I keep having the same conversation with a parade of kin and friends. They ask how much I make and how much my bills are. I answer and the stark truth is there is a wide gap of unaccounted money between what I make and what I say my bills are. My claims at being unable to tithe or save because I can’t afford it don’t ring true. With each conversation the kin or friend walks away suspicious that I am not being completely honest. I’ve been asked many times where the money goes.

You can ask me. I use Quicken diligently. I balance all my accounts to the penny. I make an effort at tracking how I spend my cash. I can almost answer the repeated question with some accuracy. Quicken in its own way embarrasses me because it too can’t figure why I finish each month scrambling to make the rent. It too, though inanimate, wonders where the money goes.

This is the time of the year when I feel the ache of my spendthrift ways rather acutely. I am scratching the itch to once again promise that next year will be different, again again times 36. Rather than iterate the same old tropes about Dave Ramsey‘s Baby Steps, Rockefeller’s 10/10/80, and others I’m spending these 1500 words confessing my failed habits with money.

And talking about some goals which will demand that I do what I have promised for almost 40 years—treat money as something to be saved. My rented house is valued at $33,000.00. Realtor.com pegged it’s sale price at $41,000.00 or so. That works out to around $370.00/month. I pay $600.00/month in rent. There is a lot of room for cost reduction if I am able to buy my house on a 15 year fixed rate mortgage.

All well and good. How much money do I have saved for this? You guessed it. 0 Zero Nada Nothing. Typical me. Great ideas, terrible follow through. And another thing. I like travel. I like the trips to Boston I’ve done for Chinese New Year. This year I am pulling this feat off in a last minute binge of cab driving on the weekends. Why haven’t I saved for this? You don’t know me well enough. I said it above, for me, money is for spending. One more. I ain’t so young anymore. It’s not that long before I am expected to quit my day job and live on my savings. My non-existent savings.

Ok, one trope, forgive me. Us who have hurts, habits or hangups have a high tolerance for pain. We continue our malfunction way past when most people would have sought help changing. It has to hurt bad enough that we are moved to not just initiate change, but stick with it. 36 years living this way is a lot of stubborn loyalty to being a spendthrift. So . . . saying here that 2017 will be different doesn’t mean much.

Rehab, hospital, jail, or all three repeatedly until something changes or the something that changes is a move to the morgue. There may not be as severe a risk with money that there is with other hurts, habits or hangups. Still, I’ve been homeless more than once living as I have. You would think I’d have ached bad enough to keep behaving better. You would think.

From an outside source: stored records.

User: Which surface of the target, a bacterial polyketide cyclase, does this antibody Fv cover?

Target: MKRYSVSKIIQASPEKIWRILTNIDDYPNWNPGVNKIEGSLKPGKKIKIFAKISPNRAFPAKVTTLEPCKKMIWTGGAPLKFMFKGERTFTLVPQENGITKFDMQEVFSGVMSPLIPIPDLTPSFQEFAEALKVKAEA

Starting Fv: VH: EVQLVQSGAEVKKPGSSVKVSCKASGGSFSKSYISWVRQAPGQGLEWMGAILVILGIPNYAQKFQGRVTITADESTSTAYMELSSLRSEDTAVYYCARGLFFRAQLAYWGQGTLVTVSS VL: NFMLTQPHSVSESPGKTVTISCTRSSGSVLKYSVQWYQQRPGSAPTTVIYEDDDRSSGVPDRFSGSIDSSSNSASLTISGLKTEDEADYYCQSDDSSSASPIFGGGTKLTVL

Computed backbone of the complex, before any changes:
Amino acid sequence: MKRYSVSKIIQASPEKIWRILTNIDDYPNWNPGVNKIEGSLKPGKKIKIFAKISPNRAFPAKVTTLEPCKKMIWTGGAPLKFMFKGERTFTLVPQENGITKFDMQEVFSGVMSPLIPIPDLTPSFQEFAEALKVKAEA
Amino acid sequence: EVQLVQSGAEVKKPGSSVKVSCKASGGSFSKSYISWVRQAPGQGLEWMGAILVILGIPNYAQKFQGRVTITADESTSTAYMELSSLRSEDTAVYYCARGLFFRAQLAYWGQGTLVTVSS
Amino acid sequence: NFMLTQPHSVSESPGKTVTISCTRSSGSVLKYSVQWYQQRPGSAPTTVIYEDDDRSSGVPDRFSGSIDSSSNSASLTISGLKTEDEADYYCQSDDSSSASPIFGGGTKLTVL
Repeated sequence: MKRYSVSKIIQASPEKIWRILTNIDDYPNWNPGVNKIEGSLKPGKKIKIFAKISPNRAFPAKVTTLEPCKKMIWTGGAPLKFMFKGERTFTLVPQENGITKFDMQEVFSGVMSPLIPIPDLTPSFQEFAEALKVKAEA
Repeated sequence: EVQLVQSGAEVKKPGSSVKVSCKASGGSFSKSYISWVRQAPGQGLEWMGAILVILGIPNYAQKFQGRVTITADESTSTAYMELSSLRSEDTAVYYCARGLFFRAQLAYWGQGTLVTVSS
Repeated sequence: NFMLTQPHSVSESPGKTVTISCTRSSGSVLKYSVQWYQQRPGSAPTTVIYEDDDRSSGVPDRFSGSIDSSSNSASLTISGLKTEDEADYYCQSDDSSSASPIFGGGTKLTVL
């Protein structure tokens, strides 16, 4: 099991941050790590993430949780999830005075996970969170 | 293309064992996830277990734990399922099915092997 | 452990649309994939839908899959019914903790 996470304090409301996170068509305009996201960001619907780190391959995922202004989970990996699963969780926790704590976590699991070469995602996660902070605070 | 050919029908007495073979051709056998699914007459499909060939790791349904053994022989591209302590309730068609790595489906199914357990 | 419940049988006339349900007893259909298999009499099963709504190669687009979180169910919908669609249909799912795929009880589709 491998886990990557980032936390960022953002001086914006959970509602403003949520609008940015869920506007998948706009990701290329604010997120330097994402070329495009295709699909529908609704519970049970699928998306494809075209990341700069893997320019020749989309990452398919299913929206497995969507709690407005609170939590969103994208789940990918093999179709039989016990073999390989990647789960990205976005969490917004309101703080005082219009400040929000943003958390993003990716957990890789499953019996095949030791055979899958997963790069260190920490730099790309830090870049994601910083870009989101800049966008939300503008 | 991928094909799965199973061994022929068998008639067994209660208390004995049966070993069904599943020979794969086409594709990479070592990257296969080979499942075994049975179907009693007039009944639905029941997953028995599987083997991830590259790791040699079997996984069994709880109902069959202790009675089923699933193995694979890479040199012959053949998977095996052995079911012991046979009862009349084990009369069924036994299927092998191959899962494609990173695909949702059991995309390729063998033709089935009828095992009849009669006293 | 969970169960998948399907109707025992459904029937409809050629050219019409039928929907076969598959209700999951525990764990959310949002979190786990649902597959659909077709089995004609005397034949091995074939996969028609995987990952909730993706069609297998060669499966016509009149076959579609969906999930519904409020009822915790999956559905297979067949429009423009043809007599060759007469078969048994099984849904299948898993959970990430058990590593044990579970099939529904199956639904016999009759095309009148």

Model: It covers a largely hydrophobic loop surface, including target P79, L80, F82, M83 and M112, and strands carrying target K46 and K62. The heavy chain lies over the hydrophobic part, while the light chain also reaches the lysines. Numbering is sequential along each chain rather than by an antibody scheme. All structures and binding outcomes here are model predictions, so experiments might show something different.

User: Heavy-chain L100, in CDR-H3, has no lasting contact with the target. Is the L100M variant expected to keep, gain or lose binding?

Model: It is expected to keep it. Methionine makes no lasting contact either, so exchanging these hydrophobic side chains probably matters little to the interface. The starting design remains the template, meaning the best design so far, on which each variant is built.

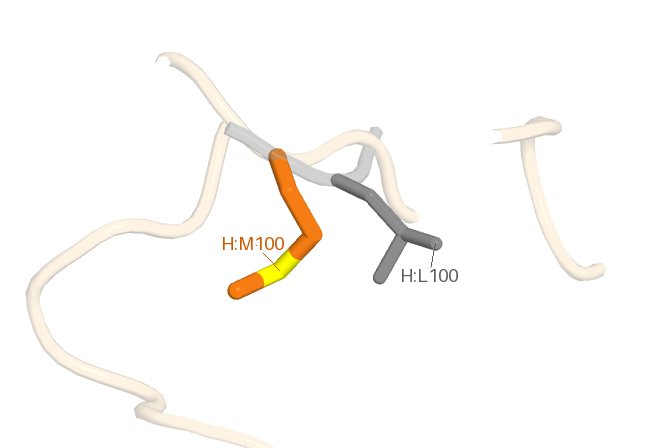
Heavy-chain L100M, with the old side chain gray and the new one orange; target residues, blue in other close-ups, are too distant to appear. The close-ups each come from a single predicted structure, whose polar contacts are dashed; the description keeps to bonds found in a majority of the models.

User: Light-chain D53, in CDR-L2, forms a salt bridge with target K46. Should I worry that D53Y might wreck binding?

This week the press will exult in all the promises we make for 2017 that we made for 2016 and kept up for a month or so. Gym memberships will spike and then collapse by March. Some of us devote hours to lovely looking spreadsheets projecting great progress on our debt and spending habits which become so much bullshit almost as fast as we upload them to the cloud.

The end of this story can be told in two years. If, by then I have changed my ways and spent 24 months using money as something to be saved it will be a trend worth noting. It’s been almost 40 years like this. Two years of fiscal responsibility will be something radical for me. If I am only my past then in two years I’ll have yet more stories to tell of FUB‘s and near disasters as I keep doing the painful things I’ve done so far with my money. Mark your calendars. My history isn’t encouraging.